[Stored entries]
....................

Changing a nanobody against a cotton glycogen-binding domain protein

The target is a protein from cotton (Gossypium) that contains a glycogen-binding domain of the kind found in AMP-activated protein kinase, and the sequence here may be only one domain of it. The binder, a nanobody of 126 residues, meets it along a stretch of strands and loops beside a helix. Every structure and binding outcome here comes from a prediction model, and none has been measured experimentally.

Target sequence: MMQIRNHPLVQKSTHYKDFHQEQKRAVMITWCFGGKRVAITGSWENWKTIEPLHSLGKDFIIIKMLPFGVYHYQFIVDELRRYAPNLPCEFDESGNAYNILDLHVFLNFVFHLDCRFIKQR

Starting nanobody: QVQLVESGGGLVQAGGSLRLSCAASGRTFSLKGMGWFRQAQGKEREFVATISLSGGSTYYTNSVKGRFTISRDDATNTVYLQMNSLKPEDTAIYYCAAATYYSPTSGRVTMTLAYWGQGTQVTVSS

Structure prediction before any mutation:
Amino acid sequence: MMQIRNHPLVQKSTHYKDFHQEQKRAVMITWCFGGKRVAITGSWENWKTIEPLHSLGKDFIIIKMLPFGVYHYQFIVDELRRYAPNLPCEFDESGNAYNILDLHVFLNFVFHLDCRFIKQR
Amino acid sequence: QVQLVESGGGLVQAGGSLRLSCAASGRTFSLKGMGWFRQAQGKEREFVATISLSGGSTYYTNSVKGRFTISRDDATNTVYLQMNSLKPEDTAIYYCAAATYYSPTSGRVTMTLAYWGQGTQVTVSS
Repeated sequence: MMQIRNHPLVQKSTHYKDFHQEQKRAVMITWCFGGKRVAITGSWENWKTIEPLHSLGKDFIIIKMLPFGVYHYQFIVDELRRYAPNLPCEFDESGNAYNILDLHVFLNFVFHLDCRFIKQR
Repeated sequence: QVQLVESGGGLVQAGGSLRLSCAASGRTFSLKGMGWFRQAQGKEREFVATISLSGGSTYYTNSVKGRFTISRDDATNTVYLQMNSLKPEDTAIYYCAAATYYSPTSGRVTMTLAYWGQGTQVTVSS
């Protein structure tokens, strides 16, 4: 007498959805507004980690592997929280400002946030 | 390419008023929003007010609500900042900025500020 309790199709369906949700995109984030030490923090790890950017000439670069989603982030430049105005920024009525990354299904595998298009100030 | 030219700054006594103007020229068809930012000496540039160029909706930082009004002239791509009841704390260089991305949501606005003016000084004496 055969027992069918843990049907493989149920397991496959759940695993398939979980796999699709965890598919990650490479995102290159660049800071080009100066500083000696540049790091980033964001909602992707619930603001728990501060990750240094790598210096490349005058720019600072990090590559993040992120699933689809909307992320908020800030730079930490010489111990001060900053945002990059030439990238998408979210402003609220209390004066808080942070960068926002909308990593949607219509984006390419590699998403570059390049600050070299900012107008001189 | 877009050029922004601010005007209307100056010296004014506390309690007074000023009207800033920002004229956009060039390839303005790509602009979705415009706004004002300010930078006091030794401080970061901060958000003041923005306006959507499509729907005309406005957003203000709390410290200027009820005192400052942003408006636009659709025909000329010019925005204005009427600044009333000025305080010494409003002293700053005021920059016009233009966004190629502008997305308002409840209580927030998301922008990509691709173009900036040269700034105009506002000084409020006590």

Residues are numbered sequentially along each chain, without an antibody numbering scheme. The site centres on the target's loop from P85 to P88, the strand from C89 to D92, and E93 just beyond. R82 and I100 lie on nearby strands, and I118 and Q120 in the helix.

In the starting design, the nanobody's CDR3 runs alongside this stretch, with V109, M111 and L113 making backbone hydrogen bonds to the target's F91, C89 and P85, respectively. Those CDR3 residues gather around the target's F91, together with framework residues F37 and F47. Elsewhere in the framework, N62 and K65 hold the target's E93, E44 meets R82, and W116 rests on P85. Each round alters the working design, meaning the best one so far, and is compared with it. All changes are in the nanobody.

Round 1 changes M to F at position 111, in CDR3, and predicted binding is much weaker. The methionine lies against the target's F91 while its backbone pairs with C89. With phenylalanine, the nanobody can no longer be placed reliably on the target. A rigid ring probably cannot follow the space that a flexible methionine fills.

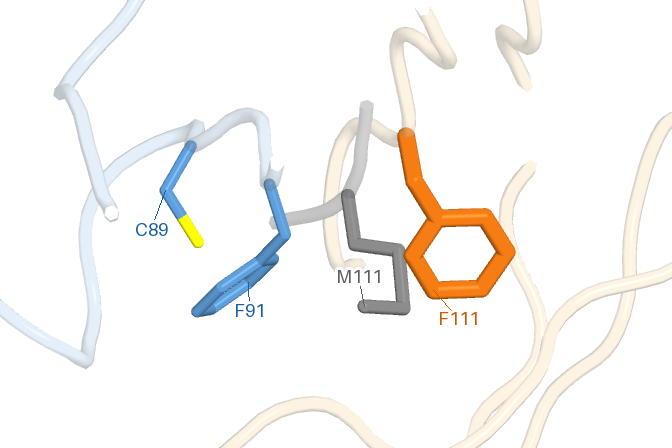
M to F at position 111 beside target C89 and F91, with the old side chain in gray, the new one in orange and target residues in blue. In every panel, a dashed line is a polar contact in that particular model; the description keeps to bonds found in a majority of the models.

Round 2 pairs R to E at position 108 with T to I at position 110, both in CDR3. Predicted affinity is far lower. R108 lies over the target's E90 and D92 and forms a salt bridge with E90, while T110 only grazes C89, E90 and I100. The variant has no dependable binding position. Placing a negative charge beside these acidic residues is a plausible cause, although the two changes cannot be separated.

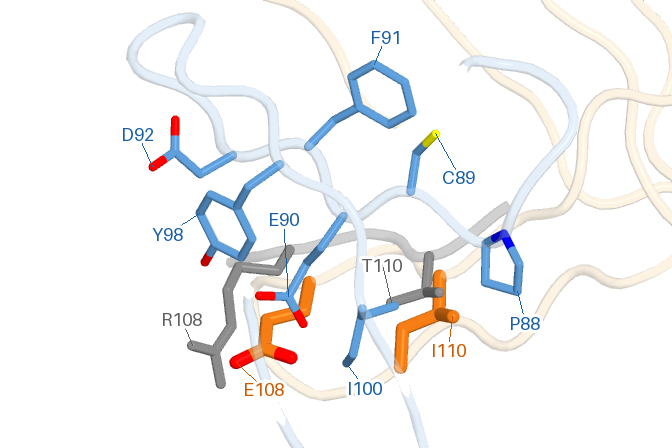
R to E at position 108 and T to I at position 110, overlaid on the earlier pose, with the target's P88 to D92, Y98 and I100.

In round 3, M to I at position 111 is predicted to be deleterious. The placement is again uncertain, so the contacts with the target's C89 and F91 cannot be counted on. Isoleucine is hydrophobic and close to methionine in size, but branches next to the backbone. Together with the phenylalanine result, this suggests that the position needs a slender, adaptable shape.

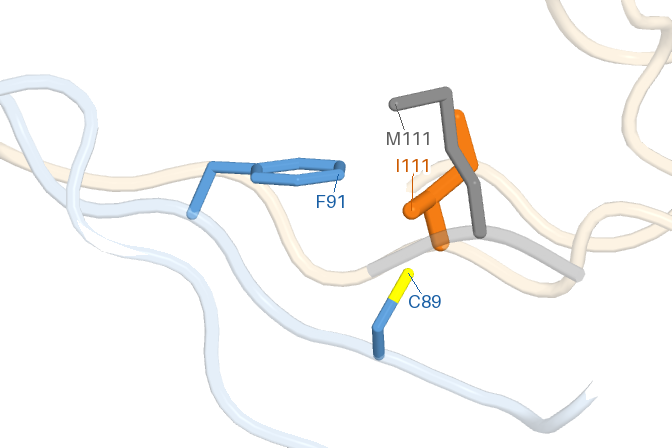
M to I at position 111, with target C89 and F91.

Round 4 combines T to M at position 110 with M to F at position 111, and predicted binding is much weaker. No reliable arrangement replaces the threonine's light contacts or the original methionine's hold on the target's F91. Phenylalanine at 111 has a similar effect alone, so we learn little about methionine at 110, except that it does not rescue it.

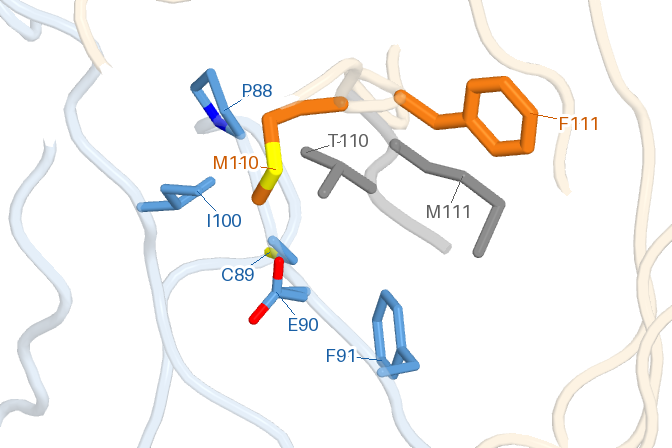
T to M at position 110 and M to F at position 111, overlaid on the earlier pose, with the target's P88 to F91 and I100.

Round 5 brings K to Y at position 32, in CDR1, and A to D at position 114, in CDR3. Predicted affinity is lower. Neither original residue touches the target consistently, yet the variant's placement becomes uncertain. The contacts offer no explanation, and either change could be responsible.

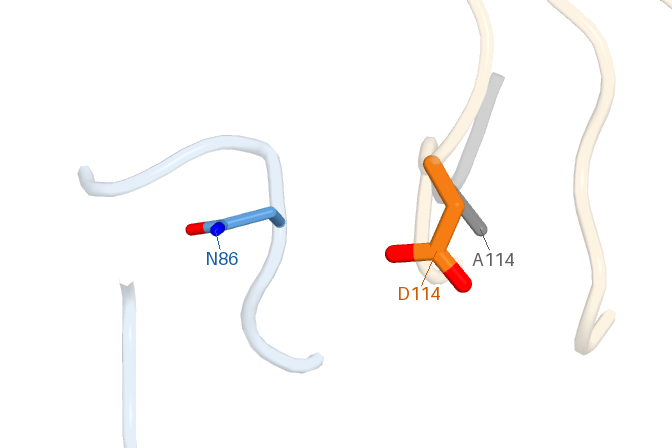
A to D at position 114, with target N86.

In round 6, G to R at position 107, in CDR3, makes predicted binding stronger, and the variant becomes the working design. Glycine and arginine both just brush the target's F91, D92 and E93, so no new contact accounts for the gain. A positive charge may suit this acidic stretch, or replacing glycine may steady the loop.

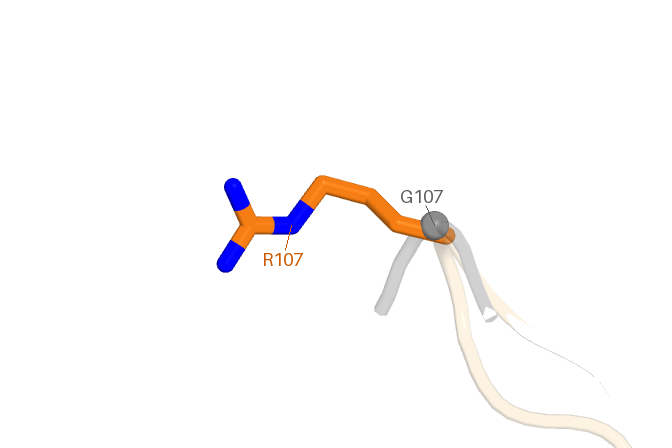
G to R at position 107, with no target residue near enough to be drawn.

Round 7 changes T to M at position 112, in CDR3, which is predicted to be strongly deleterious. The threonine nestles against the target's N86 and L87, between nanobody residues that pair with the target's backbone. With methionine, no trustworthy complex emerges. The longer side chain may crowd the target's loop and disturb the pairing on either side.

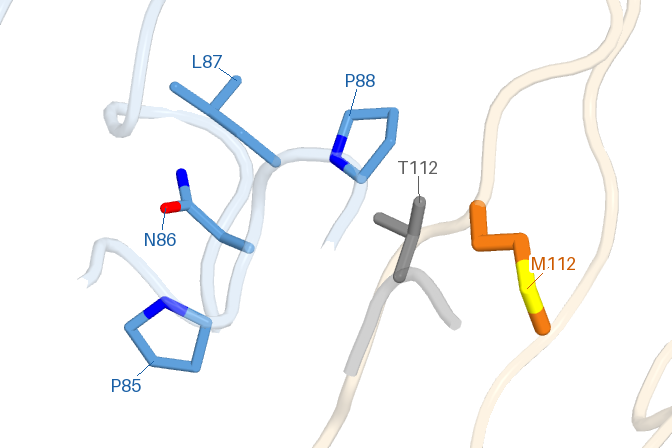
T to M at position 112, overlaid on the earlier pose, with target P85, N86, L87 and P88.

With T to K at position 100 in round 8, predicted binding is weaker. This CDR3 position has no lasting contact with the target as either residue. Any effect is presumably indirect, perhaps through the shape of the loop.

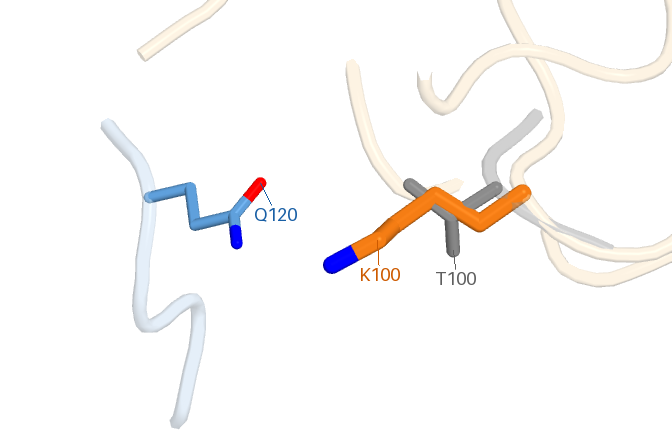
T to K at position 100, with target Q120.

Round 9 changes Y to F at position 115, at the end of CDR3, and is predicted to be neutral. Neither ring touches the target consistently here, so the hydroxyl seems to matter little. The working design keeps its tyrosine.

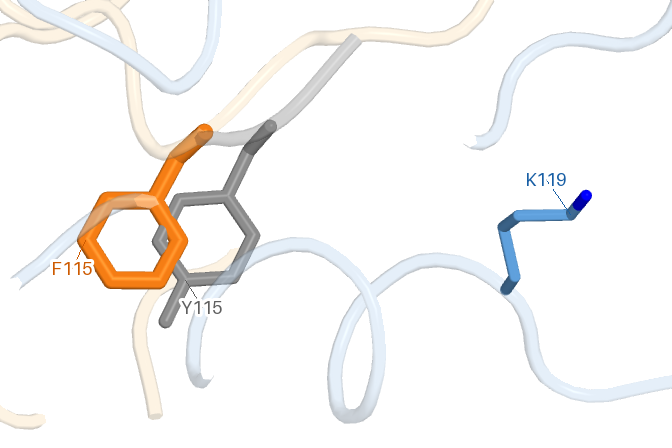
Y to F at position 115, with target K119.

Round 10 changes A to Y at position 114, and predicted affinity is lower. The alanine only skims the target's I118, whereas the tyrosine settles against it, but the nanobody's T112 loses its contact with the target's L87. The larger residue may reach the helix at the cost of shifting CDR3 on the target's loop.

....................

▶ **Instructions to follow**
Reproduce all the entries that precede this task, word for word, minus any pictures.

▶ **Task result**
Changing a nanobody against a cotton glycogen-binding domain protein

The target is a protein from cotton (Gossypium) that contains a glycogen-binding domain of the kind found in AMP-activated protein kinase, and the sequence here may be only one domain of it. The binder, a nanobody of 126 residues, meets it along a stretch of strands and loops beside a helix. Every structure and binding outcome here comes from a prediction model, and none has been measured experimentally.

Target sequence: MMQIRNHPLVQKSTHYKDFHQEQKRAVMITWCFGGKRVAITGSWENWKTIEPLHSLGKDFIIIKMLPFGVYHYQFIVDELRRYAPNLPCEFDESGNAYNILDLHVFLNFVFHLDCRFIKQR

Starting nanobody: QVQLVESGGGLVQAGGSLRLSCAASGRTFSLKGMGWFRQAQGKEREFVATISLSGGSTYYTNSVKGRFTISRDDATNTVYLQMNSLKPEDTAIYYCAAATYYSPTSGRVTMTLAYWGQGTQVTVSS

Structure prediction before any mutation:
Amino acid sequence: MMQIRNHPLVQKSTHYKDFHQEQKRAVMITWCFGGKRVAITGSWENWKTIEPLHSLGKDFIIIKMLPFGVYHYQFIVDELRRYAPNLPCEFDESGNAYNILDLHVFLNFVFHLDCRFIKQR
Amino acid sequence: QVQLVESGGGLVQAGGSLRLSCAASGRTFSLKGMGWFRQAQGKEREFVATISLSGGSTYYTNSVKGRFTISRDDATNTVYLQMNSLKPEDTAIYYCAAATYYSPTSGRVTMTLAYWGQGTQVTVSS
Repeated sequence: MMQIRNHPLVQKSTHYKDFHQEQKRAVMITWCFGGKRVAITGSWENWKTIEPLHSLGKDFIIIKMLPFGVYHYQFIVDELRRYAPNLPCEFDESGNAYNILDLHVFLNFVFHLDCRFIKQR
Repeated sequence: QVQLVESGGGLVQAGGSLRLSCAASGRTFSLKGMGWFRQAQGKEREFVATISLSGGSTYYTNSVKGRFTISRDDATNTVYLQMNSLKPEDTAIYYCAAATYYSPTSGRVTMTLAYWGQGTQVTVSS
């Protein structure tokens, strides 16, 4: 007498959805507004980690592997929280400002946030 | 390419008023929003007010609500900042900025500020 309790199709369906949700995109984030030490923090790890950017000439670069989603982030430049105005920024009525990354299904595998298009100030 | 030219700054006594103007020229068809930012000496540039160029909706930082009004002239791509009841704390260089991305949501606005003016000084004496 055969027992069918843990049907493989149920397991496959759940695993398939979980796999699709965890598919990650490479995102290159660049800071080009100066500083000696540049790091980033964001909602992707619930603001728990501060990750240094790598210096490349005058720019600072990090590559993040992120699933689809909307992320908020800030730079930490010489111990001060900053945002990059030439990238998408979210402003609220209390004066808080942070960068926002909308990593949607219509984006390419590699998403570059390049600050070299900012107008001189 | 877009050029922004601010005007209307100056010296004014506390309690007074000023009207800033920002004229956009060039390839303005790509602009979705415009706004004002300010930078006091030794401080970061901060958000003041923005306006959507499509729907005309406005957003203000709390410290200027009820005192400052942003408006636009659709025909000329010019925005204005009427600044009333000025305080010494409003002293700053005021920059016009233009966004190629502008997305308002409840209580927030998301922008990509691709173009900036040269700034105009506002000084409020006590």

Residues are numbered sequentially along each chain, without an antibody numbering scheme. The site centres on the target's loop from P85 to P88, the strand from C89 to D92, and E93 just beyond. R82 and I100 lie on nearby strands, and I118 and Q120 in the helix.

In the starting design, the nanobody's CDR3 runs alongside this stretch, with V109, M111 and L113 making backbone hydrogen bonds to the target's F91, C89 and P85, respectively. Those CDR3 residues gather around the target's F91, together with framework residues F37 and F47. Elsewhere in the framework, N62 and K65 hold the target's E93, E44 meets R82, and W116 rests on P85. Each round alters the working design, meaning the best one so far, and is compared with it. All changes are in the nanobody.

Round 1 changes M to F at position 111, in CDR3, and predicted binding is much weaker. The methionine lies against the target's F91 while its backbone pairs with C89. With phenylalanine, the nanobody can no longer be placed reliably on the target. A rigid ring probably cannot follow the space that a flexible methionine fills.

M to F at position 111 beside target C89 and F91, with the old side chain in gray, the new one in orange and target residues in blue. In every panel, a dashed line is a polar contact in that particular model; the description keeps to bonds found in a majority of the models.

Round 2 pairs R to E at position 108 with T to I at position 110, both in CDR3. Predicted affinity is far lower. R108 lies over the target's E90 and D92 and forms a salt bridge with E90, while T110 only grazes C89, E90 and I100. The variant has no dependable binding position. Placing a negative charge beside these acidic residues is a plausible cause, although the two changes cannot be separated.

R to E at position 108 and T to I at position 110, overlaid on the earlier pose, with the target's P88 to D92, Y98 and I100.

In round 3, M to I at position 111 is predicted to be deleterious. The placement is again uncertain, so the contacts with the target's C89 and F91 cannot be counted on. Isoleucine is hydrophobic and close to methionine in size, but branches next to the backbone. Together with the phenylalanine result, this suggests that the position needs a slender, adaptable shape.

M to I at position 111, with target C89 and F91.

Round 4 combines T to M at position 110 with M to F at position 111, and predicted binding is much weaker. No reliable arrangement replaces the threonine's light contacts or the original methionine's hold on the target's F91. Phenylalanine at 111 has a similar effect alone, so we learn little about methionine at 110, except that it does not rescue it.

T to M at position 110 and M to F at position 111, overlaid on the earlier pose, with the target's P88 to F91 and I100.

Round 5 brings K to Y at position 32, in CDR1, and A to D at position 114, in CDR3. Predicted affinity is lower. Neither original residue touches the target consistently, yet the variant's placement becomes uncertain. The contacts offer no explanation, and either change could be responsible.

A to D at position 114, with target N86.

In round 6, G to R at position 107, in CDR3, makes predicted binding stronger, and the variant becomes the working design. Glycine and arginine both just brush the target's F91, D92 and E93, so no new contact accounts for the gain. A positive charge may suit this acidic stretch, or replacing glycine may steady the loop.

G to R at position 107, with no target residue near enough to be drawn.

Round 7 changes T to M at position 112, in CDR3, which is predicted to be strongly deleterious. The threonine nestles against the target's N86 and L87, between nanobody residues that pair with the target's backbone. With methionine, no trustworthy complex emerges. The longer side chain may crowd the target's loop and disturb the pairing on either side.

T to M at position 112, overlaid on the earlier pose, with target P85, N86, L87 and P88.

With T to K at position 100 in round 8, predicted binding is weaker. This CDR3 position has no lasting contact with the target as either residue. Any effect is presumably indirect, perhaps through the shape of the loop.

T to K at position 100, with target Q120.

Round 9 changes Y to F at position 115, at the end of CDR3, and is predicted to be neutral. Neither ring touches the target consistently here, so the hydroxyl seems to matter little. The working design keeps its tyrosine.

Y to F at position 115, with target K119.

Round 10 changes A to Y at position 114, and predicted affinity is lower. The alanine only skims the target's I118, whereas the tyrosine settles against it, but the nanobody's T112 loses its contact with the target's L87. The larger residue may reach the helix at the cost of shifting CDR3 on the target's loop.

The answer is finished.